Шевчук советуется с Костанчи, но что значит один Костанчи? Нужно поднимать всех.
И Мишка пишет записку, пишет печатными буквами, на всякий случай, если перехватят, чтобы не узнали по почерку:
«Привет ворам!
Жизнь наша совсем стала фуфлыжная, и всякая шушера над нами верх взяла, хватают и бросают в трюм, и некуда вору податься. Общественности нужно руки отбить и поставить свои порядки.

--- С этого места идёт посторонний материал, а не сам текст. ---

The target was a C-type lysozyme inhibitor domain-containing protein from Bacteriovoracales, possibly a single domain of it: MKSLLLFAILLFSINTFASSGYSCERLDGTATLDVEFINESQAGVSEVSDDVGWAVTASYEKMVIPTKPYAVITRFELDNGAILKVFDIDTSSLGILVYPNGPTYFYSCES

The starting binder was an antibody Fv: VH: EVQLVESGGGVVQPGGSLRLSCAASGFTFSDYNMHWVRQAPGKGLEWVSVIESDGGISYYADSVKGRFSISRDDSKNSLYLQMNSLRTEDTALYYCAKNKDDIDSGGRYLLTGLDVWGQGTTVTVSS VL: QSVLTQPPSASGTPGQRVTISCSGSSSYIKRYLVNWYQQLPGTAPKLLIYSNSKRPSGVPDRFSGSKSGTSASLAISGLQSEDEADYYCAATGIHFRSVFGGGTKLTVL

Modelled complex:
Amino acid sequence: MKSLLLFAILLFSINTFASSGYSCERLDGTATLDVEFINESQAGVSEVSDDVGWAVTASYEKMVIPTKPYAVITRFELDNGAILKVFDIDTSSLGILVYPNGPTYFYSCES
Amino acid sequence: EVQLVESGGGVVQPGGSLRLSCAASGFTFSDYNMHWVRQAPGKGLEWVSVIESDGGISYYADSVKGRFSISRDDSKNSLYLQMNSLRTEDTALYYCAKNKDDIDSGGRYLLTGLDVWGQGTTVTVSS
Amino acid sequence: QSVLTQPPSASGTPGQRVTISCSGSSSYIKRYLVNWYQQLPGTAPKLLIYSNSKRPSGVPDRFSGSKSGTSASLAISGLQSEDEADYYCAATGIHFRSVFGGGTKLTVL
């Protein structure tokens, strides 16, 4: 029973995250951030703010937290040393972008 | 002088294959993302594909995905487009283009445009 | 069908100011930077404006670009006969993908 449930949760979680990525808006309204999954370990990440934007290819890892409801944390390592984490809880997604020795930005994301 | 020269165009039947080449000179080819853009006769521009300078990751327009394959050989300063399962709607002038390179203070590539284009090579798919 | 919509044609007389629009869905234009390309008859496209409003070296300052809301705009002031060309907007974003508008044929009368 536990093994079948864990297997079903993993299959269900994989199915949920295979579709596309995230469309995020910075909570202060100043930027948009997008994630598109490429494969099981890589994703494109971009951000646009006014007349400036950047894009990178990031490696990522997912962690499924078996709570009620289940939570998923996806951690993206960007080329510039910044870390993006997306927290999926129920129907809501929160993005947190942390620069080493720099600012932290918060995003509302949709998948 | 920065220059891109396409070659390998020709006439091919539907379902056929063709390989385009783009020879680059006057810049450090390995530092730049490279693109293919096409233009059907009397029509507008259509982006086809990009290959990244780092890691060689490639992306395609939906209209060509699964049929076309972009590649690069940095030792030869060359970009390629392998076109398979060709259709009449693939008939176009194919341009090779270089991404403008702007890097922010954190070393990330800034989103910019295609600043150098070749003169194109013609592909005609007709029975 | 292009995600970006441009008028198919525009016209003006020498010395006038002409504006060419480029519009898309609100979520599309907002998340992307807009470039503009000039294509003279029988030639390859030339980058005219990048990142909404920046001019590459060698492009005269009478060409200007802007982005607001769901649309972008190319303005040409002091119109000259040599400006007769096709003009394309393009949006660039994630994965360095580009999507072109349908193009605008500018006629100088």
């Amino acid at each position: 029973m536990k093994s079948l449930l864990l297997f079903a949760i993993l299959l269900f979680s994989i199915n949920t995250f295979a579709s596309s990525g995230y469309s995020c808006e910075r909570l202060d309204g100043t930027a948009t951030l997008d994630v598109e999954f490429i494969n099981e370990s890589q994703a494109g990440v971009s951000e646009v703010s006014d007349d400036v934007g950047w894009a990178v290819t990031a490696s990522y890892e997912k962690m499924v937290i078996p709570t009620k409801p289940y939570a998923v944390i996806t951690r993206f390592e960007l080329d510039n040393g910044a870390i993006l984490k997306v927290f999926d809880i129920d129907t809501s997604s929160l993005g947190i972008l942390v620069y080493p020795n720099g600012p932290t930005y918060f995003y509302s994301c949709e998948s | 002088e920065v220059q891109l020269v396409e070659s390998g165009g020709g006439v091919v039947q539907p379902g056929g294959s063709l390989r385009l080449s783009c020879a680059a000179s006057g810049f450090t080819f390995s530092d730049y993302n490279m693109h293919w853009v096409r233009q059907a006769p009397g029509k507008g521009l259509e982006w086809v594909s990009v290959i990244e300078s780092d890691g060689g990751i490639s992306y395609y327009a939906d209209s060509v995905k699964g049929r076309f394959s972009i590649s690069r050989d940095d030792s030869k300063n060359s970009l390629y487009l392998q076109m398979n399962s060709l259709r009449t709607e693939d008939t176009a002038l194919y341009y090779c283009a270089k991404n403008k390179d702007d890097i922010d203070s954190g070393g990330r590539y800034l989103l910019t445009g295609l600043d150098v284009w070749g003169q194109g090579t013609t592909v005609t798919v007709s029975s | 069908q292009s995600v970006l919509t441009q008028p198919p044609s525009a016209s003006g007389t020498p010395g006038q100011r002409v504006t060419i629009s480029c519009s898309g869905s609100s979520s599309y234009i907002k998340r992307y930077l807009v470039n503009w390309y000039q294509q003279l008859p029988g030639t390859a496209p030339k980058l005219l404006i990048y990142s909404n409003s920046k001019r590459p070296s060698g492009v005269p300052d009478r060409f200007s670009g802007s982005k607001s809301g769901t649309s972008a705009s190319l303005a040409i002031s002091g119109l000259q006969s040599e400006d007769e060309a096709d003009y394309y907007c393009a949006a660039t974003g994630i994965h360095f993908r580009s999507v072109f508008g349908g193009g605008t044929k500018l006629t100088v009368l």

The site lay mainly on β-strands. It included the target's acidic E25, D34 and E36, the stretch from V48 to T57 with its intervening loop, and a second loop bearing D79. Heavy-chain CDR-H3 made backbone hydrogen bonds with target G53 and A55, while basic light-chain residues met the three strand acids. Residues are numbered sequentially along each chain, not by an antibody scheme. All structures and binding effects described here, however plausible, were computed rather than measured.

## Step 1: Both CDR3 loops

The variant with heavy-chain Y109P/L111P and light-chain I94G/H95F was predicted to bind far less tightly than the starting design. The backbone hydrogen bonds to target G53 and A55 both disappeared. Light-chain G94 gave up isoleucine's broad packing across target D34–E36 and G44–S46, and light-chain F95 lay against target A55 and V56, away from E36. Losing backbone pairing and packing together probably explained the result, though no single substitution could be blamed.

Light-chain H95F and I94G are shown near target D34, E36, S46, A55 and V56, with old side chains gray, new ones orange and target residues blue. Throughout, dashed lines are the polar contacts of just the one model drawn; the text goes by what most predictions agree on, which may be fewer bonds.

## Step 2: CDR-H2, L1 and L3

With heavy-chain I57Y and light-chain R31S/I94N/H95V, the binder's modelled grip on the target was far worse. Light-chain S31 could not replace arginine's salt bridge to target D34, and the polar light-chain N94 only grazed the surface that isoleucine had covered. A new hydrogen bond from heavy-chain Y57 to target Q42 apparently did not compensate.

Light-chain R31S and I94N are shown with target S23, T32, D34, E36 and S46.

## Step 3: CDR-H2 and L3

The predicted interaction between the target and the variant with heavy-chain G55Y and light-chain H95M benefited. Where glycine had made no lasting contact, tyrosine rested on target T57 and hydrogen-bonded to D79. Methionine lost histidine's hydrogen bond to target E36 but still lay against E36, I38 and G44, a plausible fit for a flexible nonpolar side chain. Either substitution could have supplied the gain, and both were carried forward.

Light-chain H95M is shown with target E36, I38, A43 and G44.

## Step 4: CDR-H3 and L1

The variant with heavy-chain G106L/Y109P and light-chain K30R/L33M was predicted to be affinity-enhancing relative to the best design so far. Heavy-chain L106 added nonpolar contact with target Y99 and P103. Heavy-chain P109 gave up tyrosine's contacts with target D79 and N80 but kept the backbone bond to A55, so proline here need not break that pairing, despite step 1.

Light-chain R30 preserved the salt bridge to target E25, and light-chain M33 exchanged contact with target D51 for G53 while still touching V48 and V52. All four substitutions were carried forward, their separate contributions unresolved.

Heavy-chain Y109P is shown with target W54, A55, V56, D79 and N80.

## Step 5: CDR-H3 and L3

Смерть активу, привет ворам!»
Когда Шанский ехал в колонию, он больше всего боялся парада и фальши, опасаясь, что ему обязательно будут показывать одно хорошее и рассказывать тоже о самом хорошем и героическом. А ему хотелось знать буднично-обыкновенное. Не потому, что он отрицал героическое или пренебрегал им, а потому, что считал героику высшим выражением деловых будней. А люди хотят показать и похвалиться. Может быть, даже в этом нет ничего плохого. Но нужно прорваться, нужно обязательно прорваться через этот барьер показа и понять сущность. Лучше всего, если тебя не знают и ты можешь быть наблюдателем. Но ведь сохранить инкогнито почти невозможно. И потом – всегда ли при этом выявляется сущность? Тогда нужно войти в жизнь, в дело и заставить забыть о себе и из исследователя превратиться в деятеля, в участника жизни, и тогда сущность вышелушивается, как зерно ореха.

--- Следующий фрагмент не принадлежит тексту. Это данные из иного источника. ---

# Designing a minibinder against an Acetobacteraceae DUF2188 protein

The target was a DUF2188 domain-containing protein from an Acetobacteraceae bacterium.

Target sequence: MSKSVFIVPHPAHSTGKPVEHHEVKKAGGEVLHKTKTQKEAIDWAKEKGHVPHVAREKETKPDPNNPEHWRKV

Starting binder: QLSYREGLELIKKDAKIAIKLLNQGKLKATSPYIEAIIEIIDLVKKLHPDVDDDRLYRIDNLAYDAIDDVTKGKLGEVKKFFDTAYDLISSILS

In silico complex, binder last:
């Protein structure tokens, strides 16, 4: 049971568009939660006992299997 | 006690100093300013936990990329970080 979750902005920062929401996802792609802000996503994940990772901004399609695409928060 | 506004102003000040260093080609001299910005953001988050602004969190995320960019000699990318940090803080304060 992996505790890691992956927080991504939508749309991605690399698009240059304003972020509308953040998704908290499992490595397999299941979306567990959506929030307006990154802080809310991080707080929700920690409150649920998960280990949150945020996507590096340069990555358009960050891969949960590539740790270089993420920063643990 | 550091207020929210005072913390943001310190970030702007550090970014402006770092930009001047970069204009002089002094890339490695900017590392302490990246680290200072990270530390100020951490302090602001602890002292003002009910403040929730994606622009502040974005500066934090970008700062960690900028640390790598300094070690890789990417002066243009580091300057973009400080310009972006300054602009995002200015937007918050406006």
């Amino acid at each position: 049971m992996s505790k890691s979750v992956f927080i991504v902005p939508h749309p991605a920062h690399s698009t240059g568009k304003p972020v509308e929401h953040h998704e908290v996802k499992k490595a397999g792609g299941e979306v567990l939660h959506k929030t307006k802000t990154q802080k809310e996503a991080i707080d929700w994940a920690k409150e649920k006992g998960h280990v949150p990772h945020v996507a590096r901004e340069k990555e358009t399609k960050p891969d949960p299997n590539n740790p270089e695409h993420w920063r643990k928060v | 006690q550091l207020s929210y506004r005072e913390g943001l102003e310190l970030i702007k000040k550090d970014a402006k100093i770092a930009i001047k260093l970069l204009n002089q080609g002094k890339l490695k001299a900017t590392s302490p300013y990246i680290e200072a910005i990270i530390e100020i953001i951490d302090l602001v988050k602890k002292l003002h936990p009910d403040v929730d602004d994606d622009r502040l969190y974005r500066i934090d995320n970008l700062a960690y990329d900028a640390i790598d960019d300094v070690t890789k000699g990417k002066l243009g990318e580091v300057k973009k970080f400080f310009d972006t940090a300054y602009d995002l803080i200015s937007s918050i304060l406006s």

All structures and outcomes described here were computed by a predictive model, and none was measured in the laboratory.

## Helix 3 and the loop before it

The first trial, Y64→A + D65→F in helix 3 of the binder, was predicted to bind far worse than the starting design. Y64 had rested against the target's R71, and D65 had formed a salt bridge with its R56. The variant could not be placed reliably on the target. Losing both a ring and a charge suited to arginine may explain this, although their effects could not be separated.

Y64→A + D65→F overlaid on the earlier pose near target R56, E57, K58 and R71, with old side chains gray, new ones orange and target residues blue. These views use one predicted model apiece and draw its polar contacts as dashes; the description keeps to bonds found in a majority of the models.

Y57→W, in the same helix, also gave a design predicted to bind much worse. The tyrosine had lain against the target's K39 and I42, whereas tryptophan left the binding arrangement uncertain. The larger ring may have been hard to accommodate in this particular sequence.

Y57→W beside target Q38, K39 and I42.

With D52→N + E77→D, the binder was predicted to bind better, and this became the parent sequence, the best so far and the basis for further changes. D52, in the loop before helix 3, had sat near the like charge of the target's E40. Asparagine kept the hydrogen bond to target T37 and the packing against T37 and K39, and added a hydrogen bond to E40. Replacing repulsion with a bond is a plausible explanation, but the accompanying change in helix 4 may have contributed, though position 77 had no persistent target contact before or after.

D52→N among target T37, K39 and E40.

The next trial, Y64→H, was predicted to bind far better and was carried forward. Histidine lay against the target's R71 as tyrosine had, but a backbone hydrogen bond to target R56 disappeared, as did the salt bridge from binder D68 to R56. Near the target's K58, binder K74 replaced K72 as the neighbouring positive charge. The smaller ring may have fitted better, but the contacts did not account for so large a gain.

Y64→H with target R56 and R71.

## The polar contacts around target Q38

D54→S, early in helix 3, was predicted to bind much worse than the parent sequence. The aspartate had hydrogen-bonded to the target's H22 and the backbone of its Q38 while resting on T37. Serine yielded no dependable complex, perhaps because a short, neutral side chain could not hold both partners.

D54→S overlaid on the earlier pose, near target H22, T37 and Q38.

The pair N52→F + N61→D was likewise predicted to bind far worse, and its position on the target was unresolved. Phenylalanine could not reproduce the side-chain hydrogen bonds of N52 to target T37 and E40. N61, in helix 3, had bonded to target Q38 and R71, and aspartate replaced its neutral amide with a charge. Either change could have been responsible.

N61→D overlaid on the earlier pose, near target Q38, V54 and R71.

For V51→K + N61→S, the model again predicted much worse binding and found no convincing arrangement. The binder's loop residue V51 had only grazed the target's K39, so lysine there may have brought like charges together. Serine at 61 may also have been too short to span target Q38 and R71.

И тогда раскрывается новое, а в старом обнажаются невидимые до тех пор дополнительные грани.
Сколько недель и месяцев мучил Шанского неотвязный вопрос: в чем дело? Откуда у нас, в нашем действительно новом, действительно высоком обществе, – откуда у нас преступления? Шанский проверяет это на одной, другой, пятой, десятой судьбе, он узнает все новые и новые обстоятельства, новые и новые стороны жизни. Ребята были сыты, одеты, обуты и все-таки…

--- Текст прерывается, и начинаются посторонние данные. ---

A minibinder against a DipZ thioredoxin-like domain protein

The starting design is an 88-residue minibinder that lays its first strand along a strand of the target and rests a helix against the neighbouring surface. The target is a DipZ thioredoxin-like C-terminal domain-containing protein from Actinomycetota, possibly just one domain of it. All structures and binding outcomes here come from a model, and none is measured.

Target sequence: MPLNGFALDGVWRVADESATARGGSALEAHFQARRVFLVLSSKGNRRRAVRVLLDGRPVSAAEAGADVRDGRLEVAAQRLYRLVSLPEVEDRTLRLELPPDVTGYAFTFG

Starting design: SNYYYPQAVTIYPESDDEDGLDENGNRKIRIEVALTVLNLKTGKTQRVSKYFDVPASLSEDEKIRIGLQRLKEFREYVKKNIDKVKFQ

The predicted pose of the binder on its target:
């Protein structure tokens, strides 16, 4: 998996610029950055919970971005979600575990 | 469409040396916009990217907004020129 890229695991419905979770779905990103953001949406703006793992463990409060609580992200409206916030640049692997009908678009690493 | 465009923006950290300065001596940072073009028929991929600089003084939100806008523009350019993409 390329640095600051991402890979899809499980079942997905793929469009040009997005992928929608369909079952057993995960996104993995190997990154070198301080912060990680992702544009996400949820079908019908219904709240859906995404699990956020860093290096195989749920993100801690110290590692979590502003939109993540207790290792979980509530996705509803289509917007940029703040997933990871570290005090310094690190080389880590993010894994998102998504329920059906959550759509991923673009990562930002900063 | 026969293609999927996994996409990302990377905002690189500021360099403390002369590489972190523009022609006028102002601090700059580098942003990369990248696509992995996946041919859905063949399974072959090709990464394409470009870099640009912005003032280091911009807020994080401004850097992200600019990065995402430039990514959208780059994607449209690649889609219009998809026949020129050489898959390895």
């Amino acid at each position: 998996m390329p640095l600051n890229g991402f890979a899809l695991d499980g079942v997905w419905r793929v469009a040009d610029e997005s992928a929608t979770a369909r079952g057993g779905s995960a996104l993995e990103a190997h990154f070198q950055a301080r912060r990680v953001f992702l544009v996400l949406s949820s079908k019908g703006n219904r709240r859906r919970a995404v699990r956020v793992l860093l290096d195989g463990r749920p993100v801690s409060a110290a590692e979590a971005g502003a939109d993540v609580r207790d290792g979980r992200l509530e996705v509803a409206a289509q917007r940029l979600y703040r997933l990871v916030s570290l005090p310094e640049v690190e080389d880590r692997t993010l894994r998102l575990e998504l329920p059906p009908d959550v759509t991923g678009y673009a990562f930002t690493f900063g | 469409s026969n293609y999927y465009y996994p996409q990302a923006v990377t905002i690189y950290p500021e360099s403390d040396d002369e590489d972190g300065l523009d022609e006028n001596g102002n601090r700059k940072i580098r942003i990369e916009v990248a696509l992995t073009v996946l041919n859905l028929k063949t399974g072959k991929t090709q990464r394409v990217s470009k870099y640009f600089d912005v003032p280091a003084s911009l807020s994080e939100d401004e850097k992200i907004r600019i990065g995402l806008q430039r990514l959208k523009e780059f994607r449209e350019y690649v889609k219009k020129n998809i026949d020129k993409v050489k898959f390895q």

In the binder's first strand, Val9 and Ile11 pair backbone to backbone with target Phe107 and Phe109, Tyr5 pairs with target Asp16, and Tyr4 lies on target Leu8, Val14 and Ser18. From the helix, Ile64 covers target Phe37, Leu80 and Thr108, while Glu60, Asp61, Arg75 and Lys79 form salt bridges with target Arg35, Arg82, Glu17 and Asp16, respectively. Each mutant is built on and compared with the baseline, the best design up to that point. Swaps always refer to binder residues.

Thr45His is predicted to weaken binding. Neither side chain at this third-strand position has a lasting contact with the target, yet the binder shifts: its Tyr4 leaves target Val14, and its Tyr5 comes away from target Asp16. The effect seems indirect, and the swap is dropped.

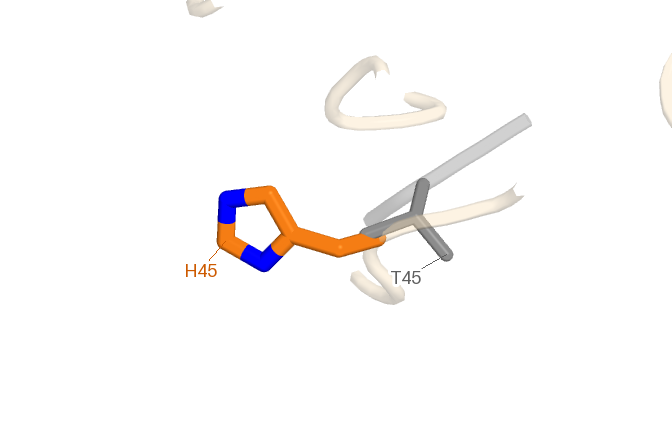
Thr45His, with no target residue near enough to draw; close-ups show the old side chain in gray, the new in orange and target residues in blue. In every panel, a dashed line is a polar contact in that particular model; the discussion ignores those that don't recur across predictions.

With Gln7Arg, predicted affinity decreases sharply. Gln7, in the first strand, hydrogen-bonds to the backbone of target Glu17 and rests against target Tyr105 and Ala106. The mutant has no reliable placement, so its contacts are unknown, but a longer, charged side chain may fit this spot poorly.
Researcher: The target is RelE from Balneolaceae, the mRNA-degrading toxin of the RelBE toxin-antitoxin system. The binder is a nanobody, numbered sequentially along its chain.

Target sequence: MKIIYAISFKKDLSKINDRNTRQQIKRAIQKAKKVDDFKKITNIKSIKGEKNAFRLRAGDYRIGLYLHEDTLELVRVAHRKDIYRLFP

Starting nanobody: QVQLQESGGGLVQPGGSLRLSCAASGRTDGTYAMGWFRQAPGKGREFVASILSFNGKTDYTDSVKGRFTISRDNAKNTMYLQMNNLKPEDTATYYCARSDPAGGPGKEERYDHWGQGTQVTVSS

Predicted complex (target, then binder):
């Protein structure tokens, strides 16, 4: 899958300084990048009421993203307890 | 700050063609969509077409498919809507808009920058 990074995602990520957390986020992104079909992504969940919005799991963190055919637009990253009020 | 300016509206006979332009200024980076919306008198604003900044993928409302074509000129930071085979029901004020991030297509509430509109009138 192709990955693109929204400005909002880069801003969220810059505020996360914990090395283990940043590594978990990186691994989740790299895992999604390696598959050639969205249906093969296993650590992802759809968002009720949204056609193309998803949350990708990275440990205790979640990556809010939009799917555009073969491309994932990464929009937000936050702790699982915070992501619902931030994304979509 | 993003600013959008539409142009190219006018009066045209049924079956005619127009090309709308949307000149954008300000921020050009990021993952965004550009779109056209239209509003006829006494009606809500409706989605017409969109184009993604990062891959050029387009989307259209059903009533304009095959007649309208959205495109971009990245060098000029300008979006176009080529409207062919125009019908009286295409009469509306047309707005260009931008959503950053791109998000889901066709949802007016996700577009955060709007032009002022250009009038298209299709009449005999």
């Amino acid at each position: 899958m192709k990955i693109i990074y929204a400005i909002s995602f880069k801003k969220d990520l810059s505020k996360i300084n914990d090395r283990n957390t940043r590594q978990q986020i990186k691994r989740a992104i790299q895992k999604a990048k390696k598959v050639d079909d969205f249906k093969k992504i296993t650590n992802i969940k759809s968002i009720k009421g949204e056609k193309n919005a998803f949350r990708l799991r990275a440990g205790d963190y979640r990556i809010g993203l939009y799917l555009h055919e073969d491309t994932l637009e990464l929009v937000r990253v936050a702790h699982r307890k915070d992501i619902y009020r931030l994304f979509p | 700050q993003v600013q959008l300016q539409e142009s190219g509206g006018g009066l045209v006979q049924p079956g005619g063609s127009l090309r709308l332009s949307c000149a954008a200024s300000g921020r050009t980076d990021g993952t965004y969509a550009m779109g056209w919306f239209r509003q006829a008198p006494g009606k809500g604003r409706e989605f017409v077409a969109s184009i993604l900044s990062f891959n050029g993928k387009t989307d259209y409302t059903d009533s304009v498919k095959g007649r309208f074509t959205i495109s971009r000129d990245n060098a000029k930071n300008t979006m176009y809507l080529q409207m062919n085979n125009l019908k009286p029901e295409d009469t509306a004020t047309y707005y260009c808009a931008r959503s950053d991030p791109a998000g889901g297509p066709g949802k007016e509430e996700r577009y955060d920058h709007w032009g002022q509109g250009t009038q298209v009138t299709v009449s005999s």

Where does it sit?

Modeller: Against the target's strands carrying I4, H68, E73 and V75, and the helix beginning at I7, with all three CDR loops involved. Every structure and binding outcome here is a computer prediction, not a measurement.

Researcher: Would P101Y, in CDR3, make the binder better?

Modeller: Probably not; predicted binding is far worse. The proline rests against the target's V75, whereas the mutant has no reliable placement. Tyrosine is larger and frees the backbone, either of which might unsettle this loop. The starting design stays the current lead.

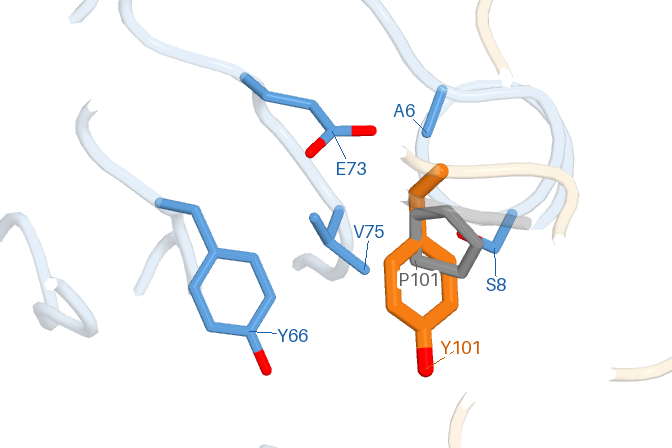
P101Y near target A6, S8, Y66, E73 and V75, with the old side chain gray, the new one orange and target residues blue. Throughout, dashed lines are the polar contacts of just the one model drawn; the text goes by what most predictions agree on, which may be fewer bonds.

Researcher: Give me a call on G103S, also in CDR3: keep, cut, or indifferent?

Колхоз. Как будто бы хороший: выполняет планы, принимает обязательства, борется, строится. А люди? Молодежь? Для председателя она – рабочая сила. А на самом деле это – люди, молодые люди, которым хочется и попеть, и поплясать, и повеселиться. А плясать можно под гармошку, а гармошка есть только у какого-нибудь Ваньки, а тот задирает нос, ему каждый раз нужно кланяться, а то и платить.
Поссорились с Ванькой: «А чего ему кланяться? Мы колхозники! Что мы, не можем купить свою гармошку, колхозную? Купим!» Пошли к председателю. А у того уборочная: «Есть мне время вашей чепухой заниматься!» Отказал, да еще и выругал. И вот нашлись дурные головы и решили продать воз каких-то отходов и на эти деньги купить гармошку. Воры? Воры. Нужно судить? Нужно судить. А председателя?
Обязательно ли должно было совершиться это преступление? Разве забота о людях, об их жизненных, даже житейских нуждах, интересах и потребностях не является закономерностью нашей жизни? И разве не может не вызывать протеста нарушение этих святых закономерностей?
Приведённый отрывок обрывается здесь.